Novamente, diante de um contexto de ataque contra a democracia brasileira, dessa vez com uma ameaça neofascista, os artistas brasileiros se posicionam e produzem protesto em forma de arte. É assim com a banda Francisco El Hombre quando canta Bolso Nada representando nossa indignação contra “esse cara escroto” que ocupa a presidência do Brasil. É assim com o cinema brasileiro que teve Democracia em Vertigem de Petra Costa revelando ao mundo o golpe sofrido no Brasil, e Bacurau de Kleber Mendonça e Juliano Dornelles lavando a alma dos que resistem.
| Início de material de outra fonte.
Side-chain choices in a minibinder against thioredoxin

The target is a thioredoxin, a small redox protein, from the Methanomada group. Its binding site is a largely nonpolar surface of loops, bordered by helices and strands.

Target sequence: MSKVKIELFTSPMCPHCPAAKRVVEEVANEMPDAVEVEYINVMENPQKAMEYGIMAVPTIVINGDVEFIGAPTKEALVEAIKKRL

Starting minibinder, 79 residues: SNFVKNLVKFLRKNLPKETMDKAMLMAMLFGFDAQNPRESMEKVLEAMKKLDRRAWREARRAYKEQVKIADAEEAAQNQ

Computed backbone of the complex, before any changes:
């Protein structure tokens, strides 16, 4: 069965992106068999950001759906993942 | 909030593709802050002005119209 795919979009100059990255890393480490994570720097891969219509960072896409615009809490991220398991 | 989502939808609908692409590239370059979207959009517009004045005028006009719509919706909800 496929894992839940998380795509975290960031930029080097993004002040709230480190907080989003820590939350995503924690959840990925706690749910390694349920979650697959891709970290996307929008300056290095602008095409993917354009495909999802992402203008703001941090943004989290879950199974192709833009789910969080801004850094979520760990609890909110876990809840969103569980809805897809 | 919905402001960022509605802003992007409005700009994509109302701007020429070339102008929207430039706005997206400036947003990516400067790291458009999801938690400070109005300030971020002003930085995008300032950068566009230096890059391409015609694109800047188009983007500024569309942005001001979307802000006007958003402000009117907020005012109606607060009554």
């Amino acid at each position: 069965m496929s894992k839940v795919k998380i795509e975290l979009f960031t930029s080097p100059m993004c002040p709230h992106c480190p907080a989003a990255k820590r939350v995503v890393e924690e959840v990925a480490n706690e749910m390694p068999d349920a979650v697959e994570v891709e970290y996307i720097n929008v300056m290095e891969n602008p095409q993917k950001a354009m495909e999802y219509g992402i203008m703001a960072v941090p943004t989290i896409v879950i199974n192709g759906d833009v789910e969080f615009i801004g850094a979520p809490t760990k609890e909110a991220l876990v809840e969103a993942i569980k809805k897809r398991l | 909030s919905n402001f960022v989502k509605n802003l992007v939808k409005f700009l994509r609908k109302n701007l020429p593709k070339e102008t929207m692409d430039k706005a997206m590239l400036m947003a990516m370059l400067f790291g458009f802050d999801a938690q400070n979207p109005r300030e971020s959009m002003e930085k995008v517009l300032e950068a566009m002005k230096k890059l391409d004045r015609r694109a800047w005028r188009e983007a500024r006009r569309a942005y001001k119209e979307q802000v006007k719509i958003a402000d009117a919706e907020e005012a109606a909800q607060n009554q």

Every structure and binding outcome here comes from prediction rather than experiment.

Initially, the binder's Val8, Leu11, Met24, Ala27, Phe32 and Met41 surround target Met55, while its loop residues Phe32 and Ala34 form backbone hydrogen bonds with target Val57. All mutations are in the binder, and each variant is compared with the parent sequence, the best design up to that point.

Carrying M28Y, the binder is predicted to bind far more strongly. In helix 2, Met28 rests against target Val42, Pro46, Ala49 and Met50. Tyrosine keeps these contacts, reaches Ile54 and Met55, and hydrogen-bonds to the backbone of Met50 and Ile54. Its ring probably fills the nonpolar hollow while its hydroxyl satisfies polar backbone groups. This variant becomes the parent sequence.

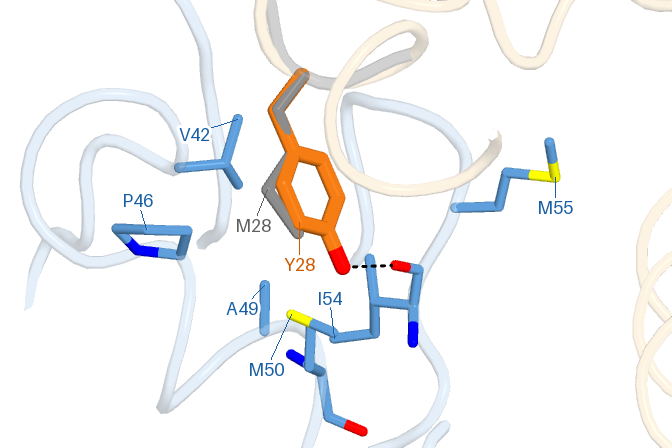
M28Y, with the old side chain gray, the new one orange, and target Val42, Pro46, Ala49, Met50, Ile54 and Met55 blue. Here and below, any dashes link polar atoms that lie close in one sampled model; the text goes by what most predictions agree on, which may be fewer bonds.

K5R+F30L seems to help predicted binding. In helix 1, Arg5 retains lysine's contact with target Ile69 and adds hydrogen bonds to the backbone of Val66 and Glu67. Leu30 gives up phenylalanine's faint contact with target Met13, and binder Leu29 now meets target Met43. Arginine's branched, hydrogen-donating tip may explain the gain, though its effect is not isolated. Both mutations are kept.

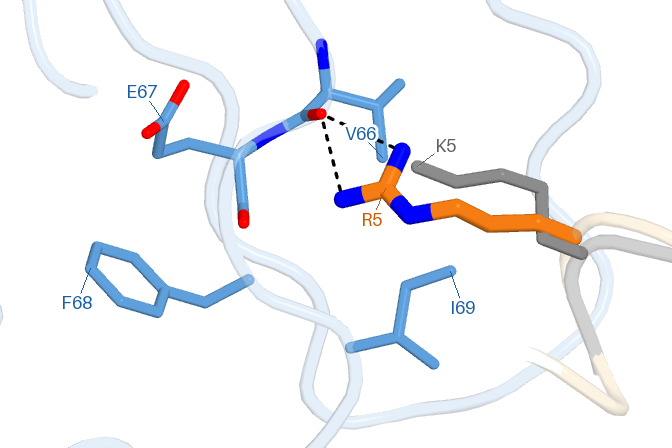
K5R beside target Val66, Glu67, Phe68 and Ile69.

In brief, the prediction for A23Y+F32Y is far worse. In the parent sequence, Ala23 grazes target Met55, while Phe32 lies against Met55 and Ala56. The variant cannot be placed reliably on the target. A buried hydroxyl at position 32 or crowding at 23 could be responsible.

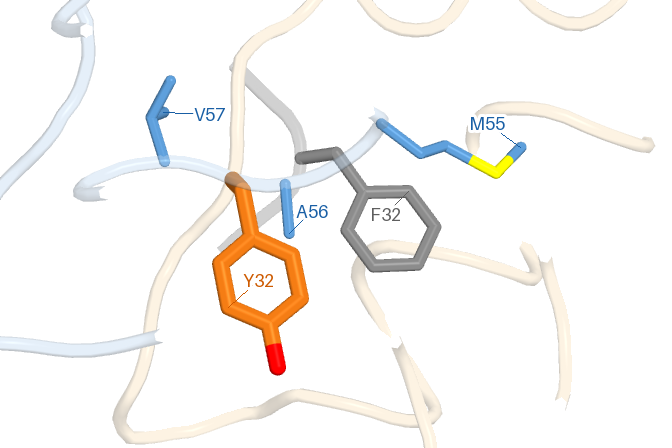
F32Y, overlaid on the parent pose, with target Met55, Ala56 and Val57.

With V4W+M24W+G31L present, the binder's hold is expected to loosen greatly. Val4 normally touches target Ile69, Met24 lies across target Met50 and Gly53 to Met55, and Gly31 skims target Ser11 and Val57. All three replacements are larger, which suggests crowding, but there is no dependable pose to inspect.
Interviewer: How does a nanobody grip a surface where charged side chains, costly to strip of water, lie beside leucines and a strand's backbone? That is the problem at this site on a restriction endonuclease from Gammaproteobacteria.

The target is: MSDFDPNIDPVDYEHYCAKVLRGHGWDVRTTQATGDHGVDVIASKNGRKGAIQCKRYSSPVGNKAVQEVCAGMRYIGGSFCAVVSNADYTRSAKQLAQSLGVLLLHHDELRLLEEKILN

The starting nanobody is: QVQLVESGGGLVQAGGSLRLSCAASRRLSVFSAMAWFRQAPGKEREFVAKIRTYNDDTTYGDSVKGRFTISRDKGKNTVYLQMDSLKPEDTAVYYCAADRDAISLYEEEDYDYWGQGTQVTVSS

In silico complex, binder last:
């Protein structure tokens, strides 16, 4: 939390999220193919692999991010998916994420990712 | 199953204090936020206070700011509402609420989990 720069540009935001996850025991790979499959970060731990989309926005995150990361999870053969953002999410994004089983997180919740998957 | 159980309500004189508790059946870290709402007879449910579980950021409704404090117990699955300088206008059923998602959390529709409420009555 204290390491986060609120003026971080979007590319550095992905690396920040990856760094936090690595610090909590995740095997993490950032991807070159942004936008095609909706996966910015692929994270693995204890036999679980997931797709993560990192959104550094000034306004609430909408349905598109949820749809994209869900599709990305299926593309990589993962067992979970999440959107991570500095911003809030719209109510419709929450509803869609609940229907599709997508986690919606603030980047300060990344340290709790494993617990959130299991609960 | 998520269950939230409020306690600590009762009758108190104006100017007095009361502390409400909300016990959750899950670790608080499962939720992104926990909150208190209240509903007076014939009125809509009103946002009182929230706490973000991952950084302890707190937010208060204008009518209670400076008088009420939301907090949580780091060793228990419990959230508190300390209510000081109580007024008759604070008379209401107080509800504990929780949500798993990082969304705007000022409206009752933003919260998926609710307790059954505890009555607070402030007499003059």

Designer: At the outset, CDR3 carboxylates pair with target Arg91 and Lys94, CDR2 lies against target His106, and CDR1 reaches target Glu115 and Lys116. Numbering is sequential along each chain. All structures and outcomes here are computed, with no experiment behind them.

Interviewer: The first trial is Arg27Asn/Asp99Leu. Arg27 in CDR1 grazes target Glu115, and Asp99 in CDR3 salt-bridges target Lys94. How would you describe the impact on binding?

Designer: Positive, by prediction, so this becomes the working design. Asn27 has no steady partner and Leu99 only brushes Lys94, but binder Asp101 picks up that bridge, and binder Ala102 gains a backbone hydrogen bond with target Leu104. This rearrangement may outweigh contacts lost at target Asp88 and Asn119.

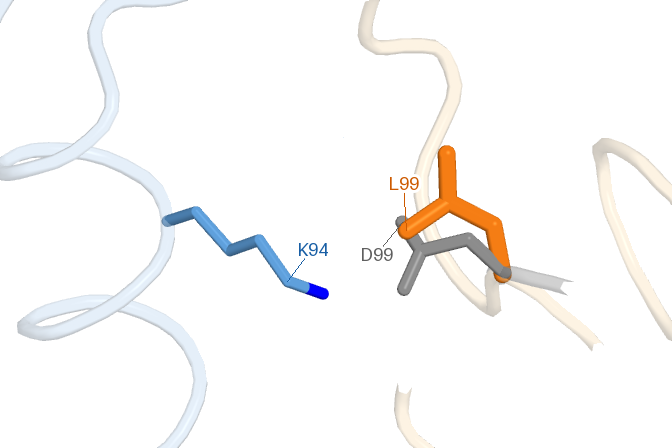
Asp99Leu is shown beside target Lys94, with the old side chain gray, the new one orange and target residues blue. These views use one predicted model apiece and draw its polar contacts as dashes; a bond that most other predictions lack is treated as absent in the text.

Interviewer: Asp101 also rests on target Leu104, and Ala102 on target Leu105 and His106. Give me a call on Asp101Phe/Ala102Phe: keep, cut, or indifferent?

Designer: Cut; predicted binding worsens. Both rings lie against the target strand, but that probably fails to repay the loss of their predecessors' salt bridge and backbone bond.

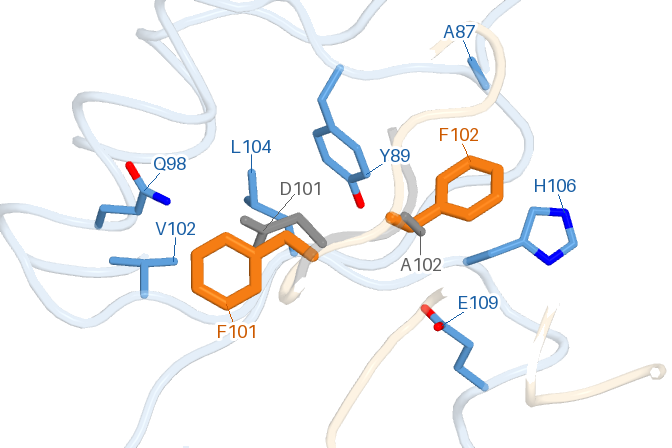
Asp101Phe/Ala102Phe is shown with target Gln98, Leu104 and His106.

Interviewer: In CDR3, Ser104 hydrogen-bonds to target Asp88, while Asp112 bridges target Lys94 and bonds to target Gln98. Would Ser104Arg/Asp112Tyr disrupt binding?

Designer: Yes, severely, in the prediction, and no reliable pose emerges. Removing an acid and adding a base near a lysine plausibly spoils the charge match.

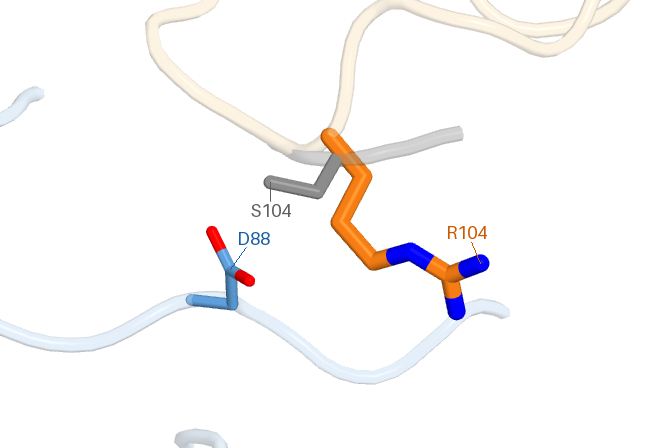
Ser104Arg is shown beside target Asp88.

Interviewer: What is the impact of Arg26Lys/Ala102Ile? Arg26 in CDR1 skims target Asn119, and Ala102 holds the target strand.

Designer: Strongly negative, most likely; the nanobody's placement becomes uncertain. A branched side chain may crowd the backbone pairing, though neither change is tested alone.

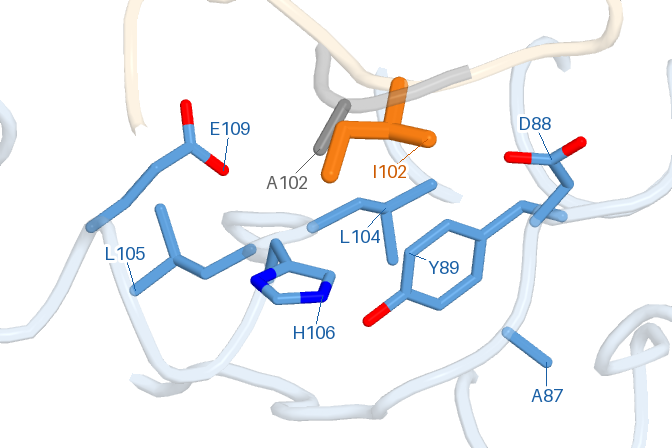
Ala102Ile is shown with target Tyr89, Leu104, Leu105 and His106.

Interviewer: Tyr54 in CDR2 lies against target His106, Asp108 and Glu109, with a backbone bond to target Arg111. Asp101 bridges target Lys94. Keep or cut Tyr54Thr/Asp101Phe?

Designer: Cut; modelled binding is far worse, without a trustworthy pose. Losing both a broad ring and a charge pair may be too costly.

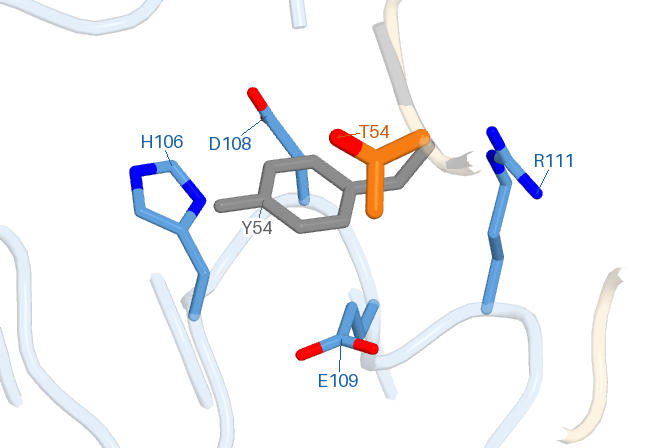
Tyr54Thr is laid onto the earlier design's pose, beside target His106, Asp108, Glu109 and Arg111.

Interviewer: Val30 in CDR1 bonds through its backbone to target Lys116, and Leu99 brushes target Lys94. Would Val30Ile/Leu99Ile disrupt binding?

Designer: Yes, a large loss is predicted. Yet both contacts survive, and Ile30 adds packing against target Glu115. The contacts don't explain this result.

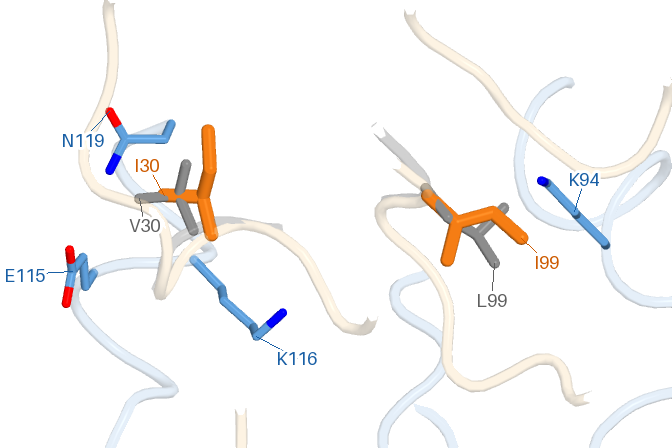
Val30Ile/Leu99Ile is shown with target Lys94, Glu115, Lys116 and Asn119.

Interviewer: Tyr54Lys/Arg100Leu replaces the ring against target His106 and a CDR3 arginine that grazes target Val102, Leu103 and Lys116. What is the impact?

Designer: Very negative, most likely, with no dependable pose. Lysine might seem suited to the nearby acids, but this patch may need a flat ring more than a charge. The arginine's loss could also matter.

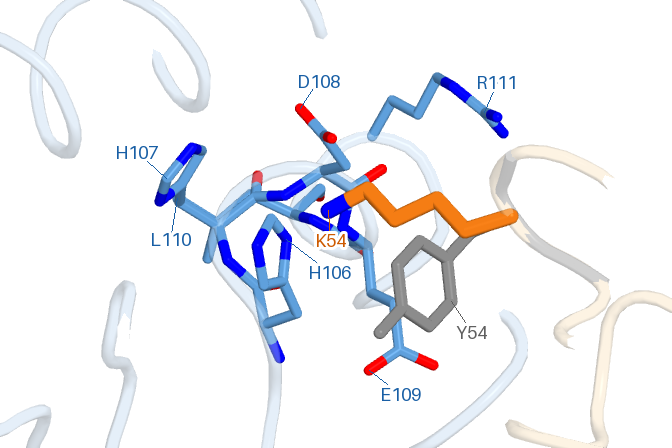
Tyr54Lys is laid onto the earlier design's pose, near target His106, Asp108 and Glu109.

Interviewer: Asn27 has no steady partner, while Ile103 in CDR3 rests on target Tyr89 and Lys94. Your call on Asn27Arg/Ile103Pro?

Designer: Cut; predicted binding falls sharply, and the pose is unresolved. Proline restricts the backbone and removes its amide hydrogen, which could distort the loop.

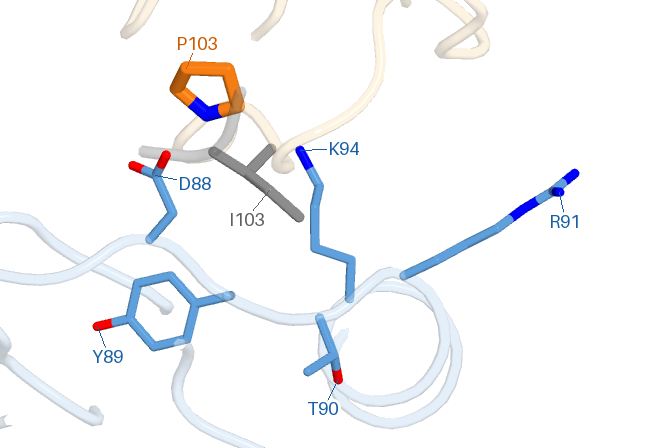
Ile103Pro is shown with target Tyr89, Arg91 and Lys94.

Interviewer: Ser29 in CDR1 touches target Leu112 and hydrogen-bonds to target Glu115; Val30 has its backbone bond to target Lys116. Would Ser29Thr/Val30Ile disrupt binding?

É assim com o carnaval, quando a Mangueira canta no seu samba enredo “não tem futuro sem partilha, nem messias de arma na mão” e põe um Jesus negro desfilando na avenida, ou quando a Acadêmicos do Vigário Geral leva ao sambódromo um palhaço com faixa presidencial e arma na mão, simbolizando o presidente Jair Bolsonaro.
Foi diante desse contexto que o Levante realizou o “Festival da Resistência” que contou debates entre artistas e/ou militantes sobre temas diversos como: racismo; fascismo; arte e cultura; meio ambiente; periferias e solidariedade; dentre outros. Tudo isso combinado com apresentações de música, poesia, fotografia, audiovisual, através de alguns convidados e outros que se inscreveram no edital do Festival, que tinha como um dos objetivos abrir espaço para uma nova geração de artistas que está produzindo muita arte e resistência!
O Festival da Resistência marcou esses dias de isolamento social conectando numa só batida milhares de jovens de norte a sul do país com uma mensagem de resistência, força e esperança, com muita troca e muito aprendizado, com muita ousadia e rebeldia. Passaram por esses 5 dias de Festival o Gog, a Benedita da Silva, a Preta Ferreira, a Petra Costa, o Gregório Duvivier, o Preto Zezé, a Bela Gil, o Leonardo Boff, o João Pedro Stedile, o Guilherme Boulos, A Jandira Feghali, a Gleisi Hoffmann, o Pastor Henrique Vieira, a Gabi da Pele Preta, a Bixarte, a Potyguara Bardo, Mãe Beth de Oxum, a banda Francisco El Hombre dentre tantos outros que estão na linha de frente da resistência democrática no Brasil.
É tempo cantar a liberdade, de cantar a igualdade, de gritar contra o fascismo, o racismo, o machismo e a LGBTfobia. É tempo do grito dos entregadores de Apps, dos jovens trabalhadores precarizados. É tempo de gritar pela saúde! E para que as vidas de uns não valham mais que a vida de outros. É tempo de gritar o nosso grito, de cantar a resistência do nosso tempo, de se inspirar na história e reinventar as formas de luta. É tempo de cantar o verbo “esperançar” como nos ensinou Paulo Freire: “Esperançar é construir, esperançar é não desistir! Esperançar é levar adiante, esperançar é juntar-se com outros para fazer de outro modo”.